Exercise data ::

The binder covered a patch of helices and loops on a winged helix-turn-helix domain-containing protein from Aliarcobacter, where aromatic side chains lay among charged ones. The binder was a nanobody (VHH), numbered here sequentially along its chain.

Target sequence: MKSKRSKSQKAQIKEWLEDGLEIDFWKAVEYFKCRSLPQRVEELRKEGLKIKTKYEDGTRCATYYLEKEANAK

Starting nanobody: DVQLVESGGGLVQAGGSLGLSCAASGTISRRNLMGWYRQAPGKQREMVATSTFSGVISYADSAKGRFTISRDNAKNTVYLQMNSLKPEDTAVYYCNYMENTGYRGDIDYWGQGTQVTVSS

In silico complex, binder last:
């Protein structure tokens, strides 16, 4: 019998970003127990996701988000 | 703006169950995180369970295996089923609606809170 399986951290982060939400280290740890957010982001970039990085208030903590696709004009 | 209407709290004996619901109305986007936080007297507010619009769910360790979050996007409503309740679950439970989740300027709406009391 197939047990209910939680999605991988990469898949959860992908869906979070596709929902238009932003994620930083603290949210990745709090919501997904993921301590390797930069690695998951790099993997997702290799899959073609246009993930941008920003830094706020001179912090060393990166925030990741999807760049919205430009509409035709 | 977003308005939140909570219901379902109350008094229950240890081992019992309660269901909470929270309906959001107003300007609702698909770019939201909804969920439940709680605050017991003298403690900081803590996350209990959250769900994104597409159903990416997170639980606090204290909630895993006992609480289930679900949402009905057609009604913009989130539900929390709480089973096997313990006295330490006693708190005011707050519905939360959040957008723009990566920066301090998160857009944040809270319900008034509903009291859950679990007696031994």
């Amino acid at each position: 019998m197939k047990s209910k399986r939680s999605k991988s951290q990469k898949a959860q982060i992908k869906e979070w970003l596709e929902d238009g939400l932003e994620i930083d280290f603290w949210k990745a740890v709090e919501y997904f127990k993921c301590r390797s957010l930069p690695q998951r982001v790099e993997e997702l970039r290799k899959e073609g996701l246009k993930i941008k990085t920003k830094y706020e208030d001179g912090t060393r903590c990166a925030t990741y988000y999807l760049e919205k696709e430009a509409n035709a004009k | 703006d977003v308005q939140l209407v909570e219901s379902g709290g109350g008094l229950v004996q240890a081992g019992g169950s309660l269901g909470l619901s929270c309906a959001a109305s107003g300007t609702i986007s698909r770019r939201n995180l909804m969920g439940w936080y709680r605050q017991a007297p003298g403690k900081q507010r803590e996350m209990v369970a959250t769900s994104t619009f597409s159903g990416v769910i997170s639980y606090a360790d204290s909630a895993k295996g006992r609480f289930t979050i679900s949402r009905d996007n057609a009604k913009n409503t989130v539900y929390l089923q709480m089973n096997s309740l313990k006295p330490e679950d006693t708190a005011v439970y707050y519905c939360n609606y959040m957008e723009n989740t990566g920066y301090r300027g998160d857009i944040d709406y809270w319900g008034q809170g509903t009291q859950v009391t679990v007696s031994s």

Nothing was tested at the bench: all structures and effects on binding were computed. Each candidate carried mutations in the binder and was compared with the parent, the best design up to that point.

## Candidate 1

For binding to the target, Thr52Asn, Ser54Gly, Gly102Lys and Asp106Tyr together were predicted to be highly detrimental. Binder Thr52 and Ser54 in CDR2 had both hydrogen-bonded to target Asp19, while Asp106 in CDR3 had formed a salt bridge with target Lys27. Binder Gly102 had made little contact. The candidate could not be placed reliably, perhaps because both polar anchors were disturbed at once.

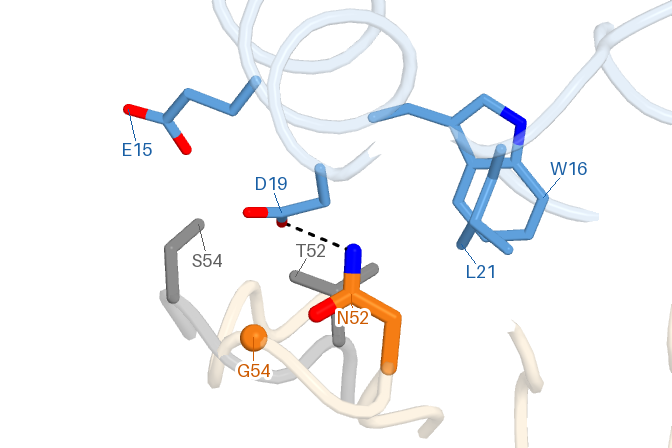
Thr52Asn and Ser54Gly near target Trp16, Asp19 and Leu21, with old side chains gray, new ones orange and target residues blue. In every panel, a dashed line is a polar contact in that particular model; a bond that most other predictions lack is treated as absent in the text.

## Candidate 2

Work instructions :: Within the records above, each line containing "nanobody" is to be returned.

Exercise output ::
The binder covered a patch of helices and loops on a winged helix-turn-helix domain-containing protein from Aliarcobacter, where aromatic side chains lay among charged ones. The binder was a nanobody (VHH), numbered here sequentially along its chain.
Starting nanobody: DVQLVESGGGLVQAGGSLGLSCAASGTISRRNLMGWYRQAPGKQREMVATSTFSGVISYADSAKGRFTISRDNAKNTVYLQMNSLKPEDTAVYYCNYMENTGYRGDIDYWGQGTQVTVSS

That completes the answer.